Recent research suggests protein intake should be about double the current recommendations, particularly for people 50 and older.
The importance of protein is non-negotiable. But where people get it can be.
The best sources of protein come from animals: beef, chicken, pork, etc. But there is also a push to consume fewer animal products. So, what should you do?
One option is to select lean protein. Skinless chicken and turkey are some of the best options. Although the leanest cuts come from the breast, the dark meat doesn’t carry too much fat, so go for taste. Just remember to remove the skin most of the time.
In these options, almost every calorie is coming from protein.
Fattier protein options include red meat, pork, and fish. Of course, there are differences among these too. Some cuts of red meat, like flank steak or extra lean ground beef, are very lean. Others, like regular ground beef or ribeye, are very high fat.

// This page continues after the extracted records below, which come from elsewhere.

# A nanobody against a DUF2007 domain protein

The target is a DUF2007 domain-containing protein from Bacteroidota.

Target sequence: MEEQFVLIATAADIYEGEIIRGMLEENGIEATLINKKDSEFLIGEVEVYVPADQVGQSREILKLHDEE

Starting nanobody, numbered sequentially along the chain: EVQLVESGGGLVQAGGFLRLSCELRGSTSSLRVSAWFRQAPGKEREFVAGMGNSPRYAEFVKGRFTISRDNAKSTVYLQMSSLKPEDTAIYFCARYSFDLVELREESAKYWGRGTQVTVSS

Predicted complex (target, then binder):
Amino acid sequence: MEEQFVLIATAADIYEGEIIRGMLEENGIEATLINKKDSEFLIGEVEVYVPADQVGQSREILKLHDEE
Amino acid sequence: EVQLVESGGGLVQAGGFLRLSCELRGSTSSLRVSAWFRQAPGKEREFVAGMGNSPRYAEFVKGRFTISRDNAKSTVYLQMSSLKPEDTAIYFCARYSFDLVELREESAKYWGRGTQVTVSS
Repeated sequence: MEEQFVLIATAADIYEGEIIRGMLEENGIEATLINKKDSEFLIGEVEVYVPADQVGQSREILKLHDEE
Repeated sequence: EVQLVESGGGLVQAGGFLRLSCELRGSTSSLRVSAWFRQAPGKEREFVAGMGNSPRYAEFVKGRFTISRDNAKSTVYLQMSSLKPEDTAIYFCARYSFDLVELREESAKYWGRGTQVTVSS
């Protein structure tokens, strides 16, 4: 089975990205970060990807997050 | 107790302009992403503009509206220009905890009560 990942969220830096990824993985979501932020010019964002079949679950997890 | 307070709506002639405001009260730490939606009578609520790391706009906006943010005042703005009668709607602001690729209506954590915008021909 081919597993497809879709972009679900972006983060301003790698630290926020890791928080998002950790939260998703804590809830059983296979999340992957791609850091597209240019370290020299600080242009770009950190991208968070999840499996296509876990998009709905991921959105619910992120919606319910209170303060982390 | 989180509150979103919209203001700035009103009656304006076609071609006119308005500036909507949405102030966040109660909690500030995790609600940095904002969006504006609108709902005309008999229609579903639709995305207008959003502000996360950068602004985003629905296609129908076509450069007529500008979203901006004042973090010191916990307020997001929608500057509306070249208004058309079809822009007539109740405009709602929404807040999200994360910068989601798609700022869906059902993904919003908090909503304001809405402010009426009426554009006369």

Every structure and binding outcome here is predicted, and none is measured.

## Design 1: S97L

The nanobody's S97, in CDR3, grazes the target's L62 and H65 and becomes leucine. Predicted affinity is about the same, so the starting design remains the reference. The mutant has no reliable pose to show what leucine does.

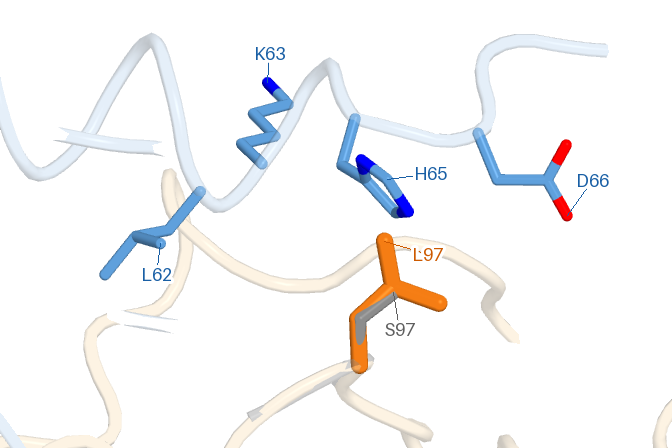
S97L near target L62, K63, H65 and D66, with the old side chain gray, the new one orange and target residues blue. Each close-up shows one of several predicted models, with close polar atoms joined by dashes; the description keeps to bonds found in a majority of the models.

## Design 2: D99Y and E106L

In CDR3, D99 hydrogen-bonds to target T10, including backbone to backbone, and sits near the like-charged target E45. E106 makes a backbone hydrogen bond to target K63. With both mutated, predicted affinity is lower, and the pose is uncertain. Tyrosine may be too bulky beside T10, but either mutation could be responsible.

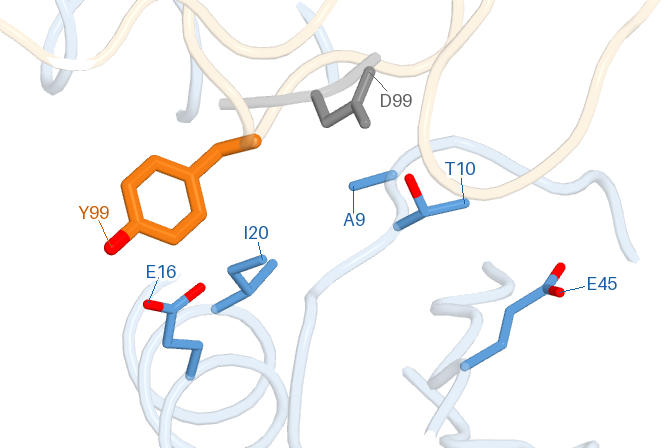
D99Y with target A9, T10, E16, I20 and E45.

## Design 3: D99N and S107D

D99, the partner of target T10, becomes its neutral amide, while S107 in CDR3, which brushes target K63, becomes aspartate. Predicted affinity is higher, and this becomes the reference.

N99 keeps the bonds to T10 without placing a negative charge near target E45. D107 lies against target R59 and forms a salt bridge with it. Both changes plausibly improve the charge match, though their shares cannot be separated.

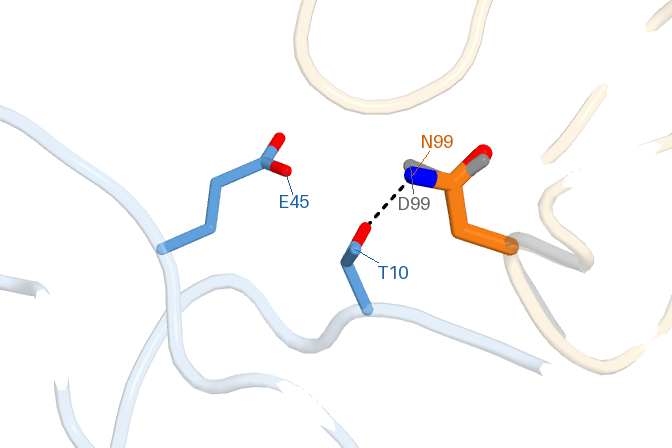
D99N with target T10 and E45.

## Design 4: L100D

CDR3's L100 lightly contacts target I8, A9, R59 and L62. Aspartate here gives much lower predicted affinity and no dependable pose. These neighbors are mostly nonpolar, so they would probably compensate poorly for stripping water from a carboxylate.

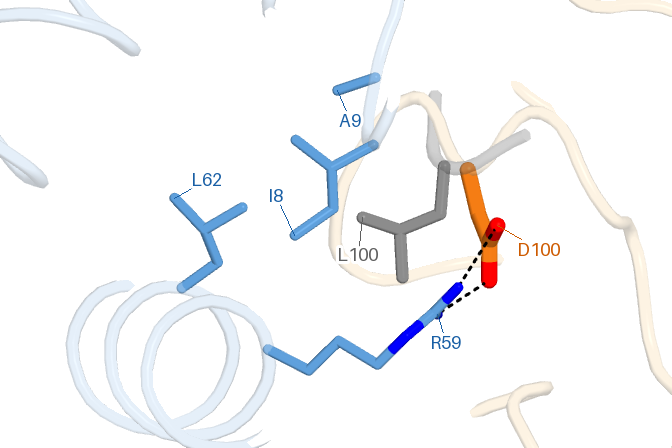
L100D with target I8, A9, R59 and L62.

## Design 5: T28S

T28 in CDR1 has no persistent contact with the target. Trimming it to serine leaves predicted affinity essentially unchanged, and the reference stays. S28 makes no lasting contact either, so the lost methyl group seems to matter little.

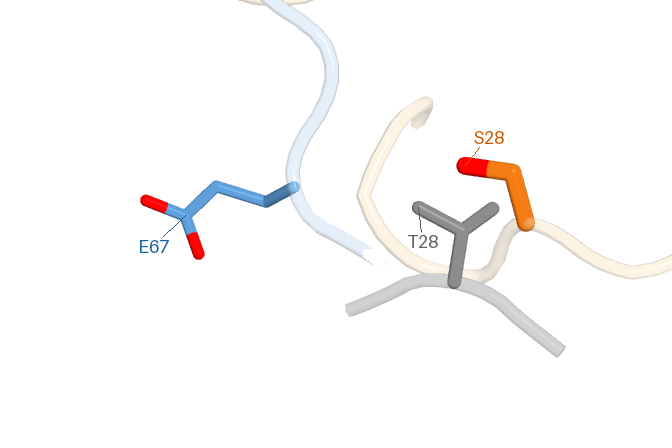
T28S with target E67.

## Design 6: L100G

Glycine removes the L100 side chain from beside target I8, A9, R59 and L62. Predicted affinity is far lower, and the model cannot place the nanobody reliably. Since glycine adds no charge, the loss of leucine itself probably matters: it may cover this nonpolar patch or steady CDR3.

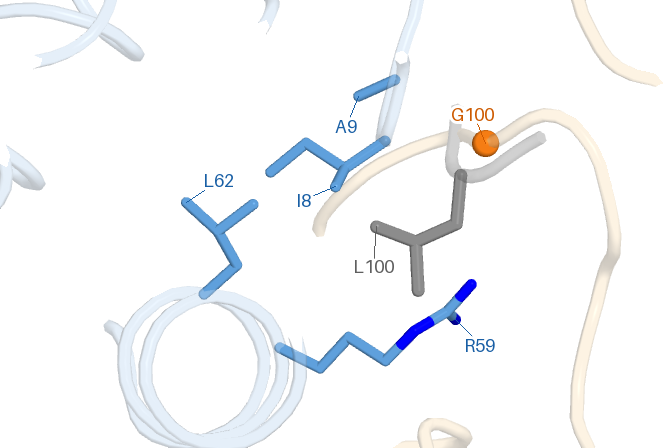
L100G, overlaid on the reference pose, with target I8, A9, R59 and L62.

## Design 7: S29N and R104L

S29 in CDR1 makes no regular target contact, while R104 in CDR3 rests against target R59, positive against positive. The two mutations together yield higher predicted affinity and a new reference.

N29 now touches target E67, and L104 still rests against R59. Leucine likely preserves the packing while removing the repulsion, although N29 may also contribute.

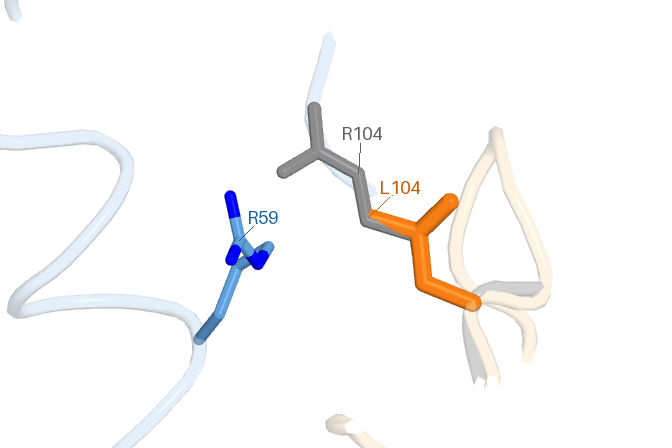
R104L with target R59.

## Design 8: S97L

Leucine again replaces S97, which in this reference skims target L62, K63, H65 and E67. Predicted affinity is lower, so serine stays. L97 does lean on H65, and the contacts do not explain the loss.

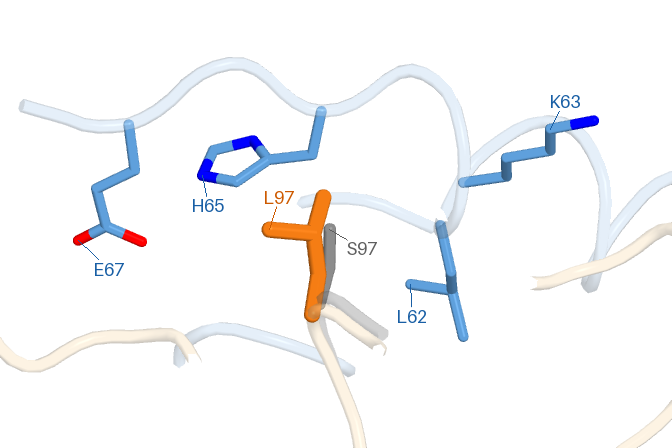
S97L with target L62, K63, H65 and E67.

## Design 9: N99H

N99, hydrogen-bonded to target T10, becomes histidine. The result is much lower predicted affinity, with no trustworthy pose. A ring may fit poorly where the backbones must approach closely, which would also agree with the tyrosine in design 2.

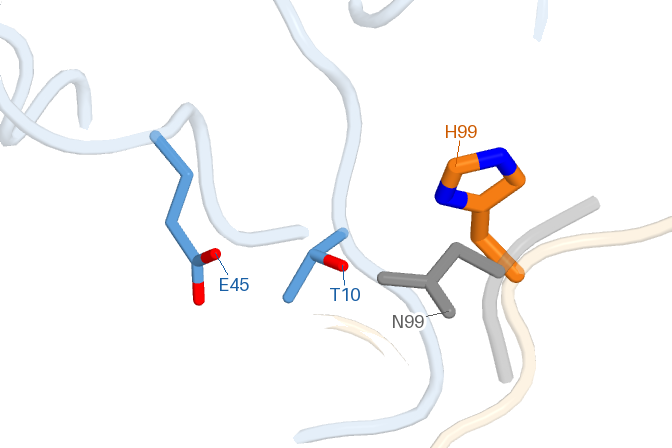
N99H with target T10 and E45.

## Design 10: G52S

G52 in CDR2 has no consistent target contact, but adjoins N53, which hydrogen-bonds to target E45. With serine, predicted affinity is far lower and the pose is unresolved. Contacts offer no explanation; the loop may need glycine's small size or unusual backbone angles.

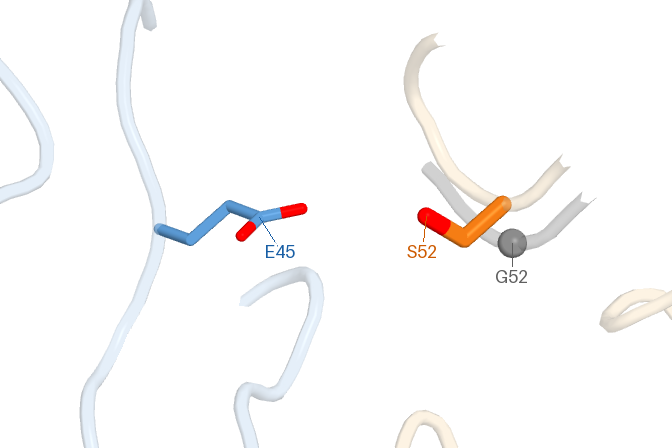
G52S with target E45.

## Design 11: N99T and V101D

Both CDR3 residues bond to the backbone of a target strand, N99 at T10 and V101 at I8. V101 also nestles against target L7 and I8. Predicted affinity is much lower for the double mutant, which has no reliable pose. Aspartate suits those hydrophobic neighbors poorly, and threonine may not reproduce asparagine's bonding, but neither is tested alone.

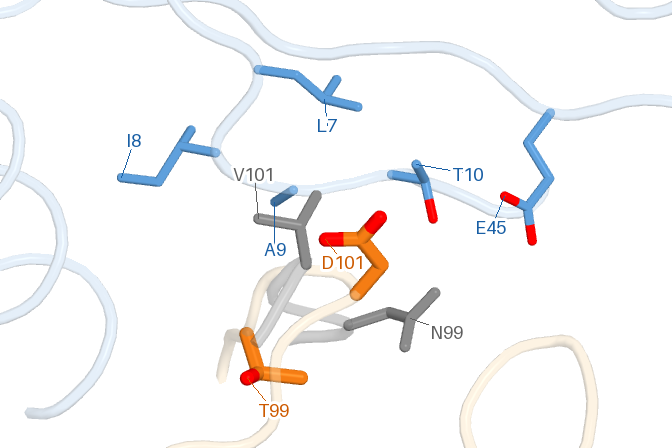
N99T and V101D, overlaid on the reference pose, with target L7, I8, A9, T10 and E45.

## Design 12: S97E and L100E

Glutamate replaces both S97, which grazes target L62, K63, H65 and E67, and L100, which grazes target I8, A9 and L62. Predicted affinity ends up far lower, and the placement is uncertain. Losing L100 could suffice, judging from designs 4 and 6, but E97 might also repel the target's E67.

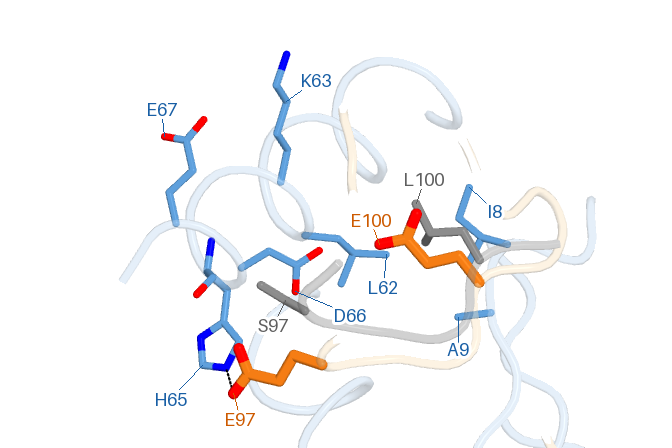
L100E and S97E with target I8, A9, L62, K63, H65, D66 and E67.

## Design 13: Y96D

For some, eating more red meat may counteract efforts to manage cholesterol or blood pressure, so choose accordingly. Further, fatty cuts of protein can add plenty of extra calories to your diet.
Fish is an excellent source of protein even though it can be high in fat. Fish like salmon, tuna, and mackerel are high in protein and omega-3 fatty acids that can promote heart health in addition to muscle growth and maintenance.
Dairy, like yogurt and egg, are also good sources of protein. Greek yogurt may be one of the best. Many protein powder supplements are made from whey, a dairy byproduct.
What makes animal sources the best is that they are all “complete” proteins. This means they feature the nine essential amino acids. Plant sources of protein are generally “incomplete” proteins, meaning you need to eat a selection of them to get a complete protein.
Quinoa is one of the only plant foods that offer a complete protein. Other plant sources of protein, although incomplete, include beans and legumes, seitan, lentils, soy, and more.
The best option for protein consumption is to consume various plant and animal-based foods each day, throughout the day, until you’ve reached about 1 to 1.2 grams per kilogram of bodyweight.